(Excerpt)
The Big Bang & The Expanding Universe
The Hubble Law, also called the Hubble equation describes the relation of the velocity and the distance from the observer of each of many galaxies observed over a wide range by Edwin Hubble, Vesto Slipher, Milton Humason and their associates and successors, and it is the velocity =H x distances or, if v=velocity and s=distances, namely v=Hs in which H is the Hubble Constant is a constant of proportionality.
For each galaxy, the velocity v is calculated from red shift, spectographic observations and from the Doppler effect.
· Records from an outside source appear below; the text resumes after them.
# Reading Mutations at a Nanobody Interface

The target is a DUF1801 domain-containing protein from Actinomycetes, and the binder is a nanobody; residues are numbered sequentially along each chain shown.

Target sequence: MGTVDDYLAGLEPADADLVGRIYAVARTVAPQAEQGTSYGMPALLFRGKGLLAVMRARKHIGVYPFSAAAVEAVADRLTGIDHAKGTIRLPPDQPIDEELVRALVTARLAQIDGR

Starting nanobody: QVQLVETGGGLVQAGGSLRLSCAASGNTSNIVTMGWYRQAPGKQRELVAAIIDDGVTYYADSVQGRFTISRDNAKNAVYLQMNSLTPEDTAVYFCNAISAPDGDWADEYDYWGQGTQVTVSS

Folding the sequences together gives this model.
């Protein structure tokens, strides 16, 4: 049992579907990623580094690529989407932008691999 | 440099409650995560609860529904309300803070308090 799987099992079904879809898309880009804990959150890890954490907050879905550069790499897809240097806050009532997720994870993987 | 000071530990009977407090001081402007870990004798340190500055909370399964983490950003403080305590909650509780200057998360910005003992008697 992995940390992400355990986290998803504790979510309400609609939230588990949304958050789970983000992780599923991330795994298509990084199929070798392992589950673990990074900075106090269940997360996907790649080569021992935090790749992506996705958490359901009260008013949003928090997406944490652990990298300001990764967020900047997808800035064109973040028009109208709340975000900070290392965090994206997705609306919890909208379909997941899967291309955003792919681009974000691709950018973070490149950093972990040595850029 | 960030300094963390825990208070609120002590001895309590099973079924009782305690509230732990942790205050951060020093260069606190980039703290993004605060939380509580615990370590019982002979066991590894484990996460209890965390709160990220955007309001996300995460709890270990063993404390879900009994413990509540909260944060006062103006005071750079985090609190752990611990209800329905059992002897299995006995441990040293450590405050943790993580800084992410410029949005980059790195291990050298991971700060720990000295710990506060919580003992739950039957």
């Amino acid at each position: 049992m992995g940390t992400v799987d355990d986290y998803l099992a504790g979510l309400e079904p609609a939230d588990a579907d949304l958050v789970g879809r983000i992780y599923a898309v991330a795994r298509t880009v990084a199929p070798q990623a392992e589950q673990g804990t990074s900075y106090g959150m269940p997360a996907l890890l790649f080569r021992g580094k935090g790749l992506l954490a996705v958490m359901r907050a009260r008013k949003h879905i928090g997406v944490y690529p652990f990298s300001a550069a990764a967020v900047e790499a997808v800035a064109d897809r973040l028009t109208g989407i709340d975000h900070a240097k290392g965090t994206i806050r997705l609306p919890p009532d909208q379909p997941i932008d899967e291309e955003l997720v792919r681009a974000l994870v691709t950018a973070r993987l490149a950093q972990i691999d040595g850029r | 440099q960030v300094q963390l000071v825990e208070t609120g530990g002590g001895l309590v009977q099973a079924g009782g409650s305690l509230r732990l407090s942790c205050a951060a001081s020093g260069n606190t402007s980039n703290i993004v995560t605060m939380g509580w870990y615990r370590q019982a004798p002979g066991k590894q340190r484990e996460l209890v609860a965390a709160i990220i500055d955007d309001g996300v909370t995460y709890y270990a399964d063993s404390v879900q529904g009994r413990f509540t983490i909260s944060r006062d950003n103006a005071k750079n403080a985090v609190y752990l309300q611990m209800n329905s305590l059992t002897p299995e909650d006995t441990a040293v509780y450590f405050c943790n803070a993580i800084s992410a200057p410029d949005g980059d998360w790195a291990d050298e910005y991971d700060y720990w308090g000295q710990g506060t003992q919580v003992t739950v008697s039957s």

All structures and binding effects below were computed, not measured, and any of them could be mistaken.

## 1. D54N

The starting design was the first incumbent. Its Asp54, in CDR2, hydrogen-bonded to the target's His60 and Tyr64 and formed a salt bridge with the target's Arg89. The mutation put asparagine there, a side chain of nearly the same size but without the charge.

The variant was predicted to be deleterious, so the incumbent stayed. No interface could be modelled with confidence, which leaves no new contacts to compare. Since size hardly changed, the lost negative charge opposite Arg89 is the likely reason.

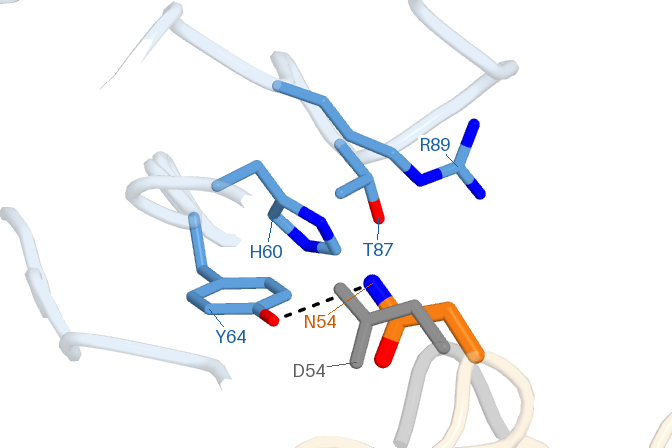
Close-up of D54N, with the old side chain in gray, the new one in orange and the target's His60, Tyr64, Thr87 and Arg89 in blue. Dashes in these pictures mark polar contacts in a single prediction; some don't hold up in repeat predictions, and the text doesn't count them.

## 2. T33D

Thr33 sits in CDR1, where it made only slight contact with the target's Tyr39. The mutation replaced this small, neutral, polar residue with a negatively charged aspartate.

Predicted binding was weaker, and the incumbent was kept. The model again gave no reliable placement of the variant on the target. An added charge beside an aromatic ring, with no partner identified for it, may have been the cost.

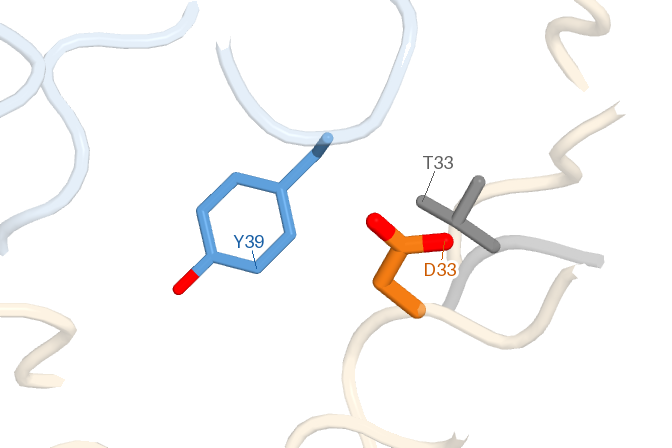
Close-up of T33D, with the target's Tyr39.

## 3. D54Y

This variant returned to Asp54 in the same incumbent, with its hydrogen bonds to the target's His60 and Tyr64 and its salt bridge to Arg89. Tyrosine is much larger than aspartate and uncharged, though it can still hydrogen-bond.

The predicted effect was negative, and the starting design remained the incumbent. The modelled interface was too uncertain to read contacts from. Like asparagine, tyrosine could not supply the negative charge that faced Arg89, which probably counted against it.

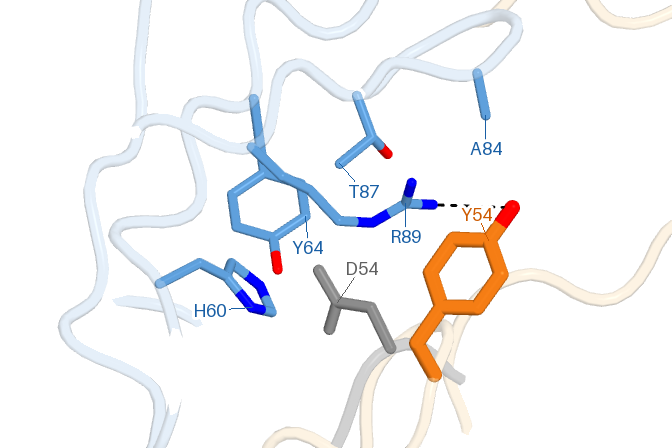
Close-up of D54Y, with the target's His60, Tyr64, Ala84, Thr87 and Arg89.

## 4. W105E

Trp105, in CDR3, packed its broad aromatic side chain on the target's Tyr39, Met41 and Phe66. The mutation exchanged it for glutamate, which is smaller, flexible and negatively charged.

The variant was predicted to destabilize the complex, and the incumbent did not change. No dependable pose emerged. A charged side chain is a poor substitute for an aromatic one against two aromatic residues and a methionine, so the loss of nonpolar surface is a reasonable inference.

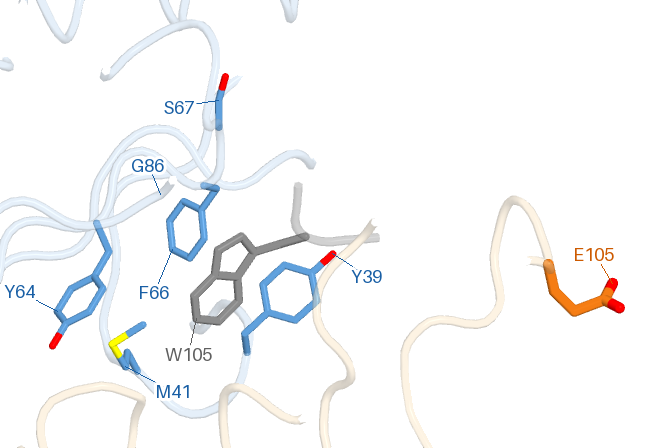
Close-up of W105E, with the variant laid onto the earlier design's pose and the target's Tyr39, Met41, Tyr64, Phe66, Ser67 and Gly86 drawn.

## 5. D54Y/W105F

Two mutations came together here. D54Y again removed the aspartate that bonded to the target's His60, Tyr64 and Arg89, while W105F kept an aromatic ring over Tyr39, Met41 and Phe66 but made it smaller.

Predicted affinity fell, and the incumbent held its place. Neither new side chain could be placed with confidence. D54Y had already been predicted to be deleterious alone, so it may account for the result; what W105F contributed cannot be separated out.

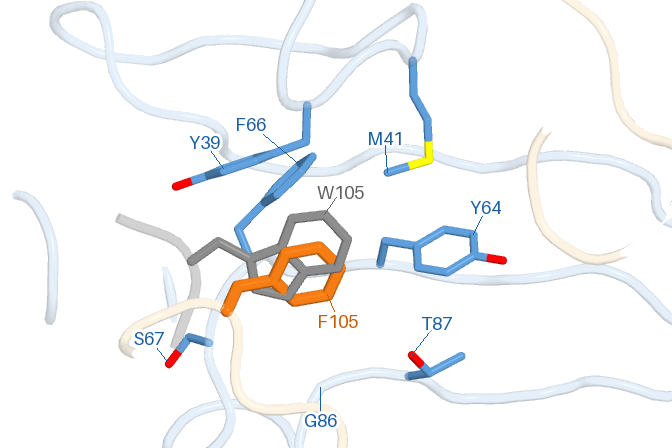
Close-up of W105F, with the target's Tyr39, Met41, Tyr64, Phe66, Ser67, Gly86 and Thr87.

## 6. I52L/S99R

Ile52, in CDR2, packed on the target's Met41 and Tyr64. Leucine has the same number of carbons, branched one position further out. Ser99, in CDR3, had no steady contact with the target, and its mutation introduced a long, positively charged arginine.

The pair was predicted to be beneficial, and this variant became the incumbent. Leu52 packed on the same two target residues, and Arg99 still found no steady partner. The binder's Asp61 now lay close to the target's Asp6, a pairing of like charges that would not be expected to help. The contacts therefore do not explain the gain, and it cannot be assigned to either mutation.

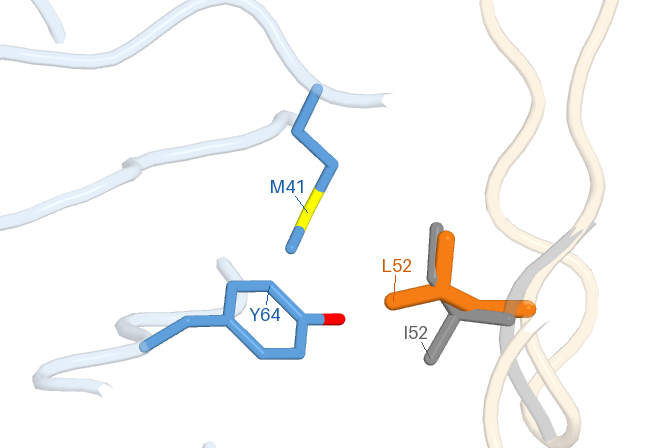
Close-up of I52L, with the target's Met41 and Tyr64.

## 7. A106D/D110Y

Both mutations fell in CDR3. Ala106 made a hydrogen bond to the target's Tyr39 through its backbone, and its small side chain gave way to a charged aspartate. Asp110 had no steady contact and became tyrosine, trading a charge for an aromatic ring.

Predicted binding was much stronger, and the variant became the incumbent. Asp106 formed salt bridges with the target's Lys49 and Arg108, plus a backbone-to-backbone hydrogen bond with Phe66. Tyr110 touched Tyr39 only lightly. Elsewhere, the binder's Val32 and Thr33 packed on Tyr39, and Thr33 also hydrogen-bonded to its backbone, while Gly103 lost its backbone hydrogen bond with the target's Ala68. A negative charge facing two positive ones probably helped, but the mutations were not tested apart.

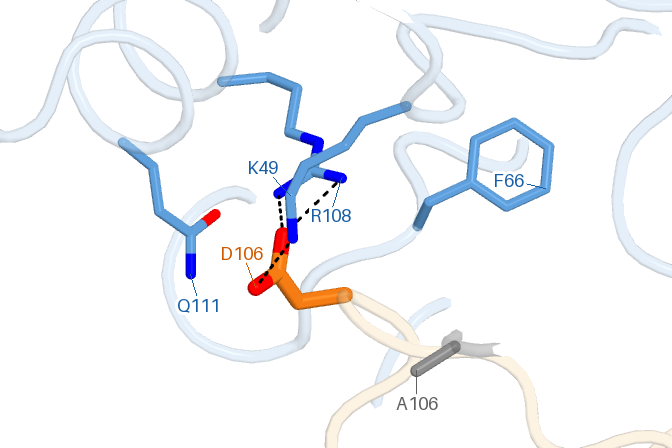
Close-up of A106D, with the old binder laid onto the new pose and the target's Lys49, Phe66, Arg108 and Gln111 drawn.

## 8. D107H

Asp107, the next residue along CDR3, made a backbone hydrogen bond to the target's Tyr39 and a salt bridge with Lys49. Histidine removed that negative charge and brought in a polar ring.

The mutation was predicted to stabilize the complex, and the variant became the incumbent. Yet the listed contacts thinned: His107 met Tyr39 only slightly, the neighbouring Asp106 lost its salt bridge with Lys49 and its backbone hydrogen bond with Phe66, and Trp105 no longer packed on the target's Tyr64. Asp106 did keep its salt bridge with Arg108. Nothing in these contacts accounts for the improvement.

The distances from the observer was determined from the absolute brightness, from the period called Cepheid variables, the Cepheid variable stars were the key instrument in Edwin Hubble’s 1923 conclusion that M31 (Andromeda) was an external galaxy as opposed to a smaller nebula within the Milky Way, from the apparent brightness measurements, and from the Inverse Square Law relating those measurements to distances.
As can be seen from this equation, H has the dimension of time with the H- (with the minus superscript) and is based on many observations of many galaxes over a wide range of distances and corresponding velocities.
The value of H- is determined as being between the limits of 15 kilometers per second per million light years, and 30 kilometers per second per million light years, or the equivalent limits of 50 kilometers per second per megaparsec and 10 kilometers per megaparsec.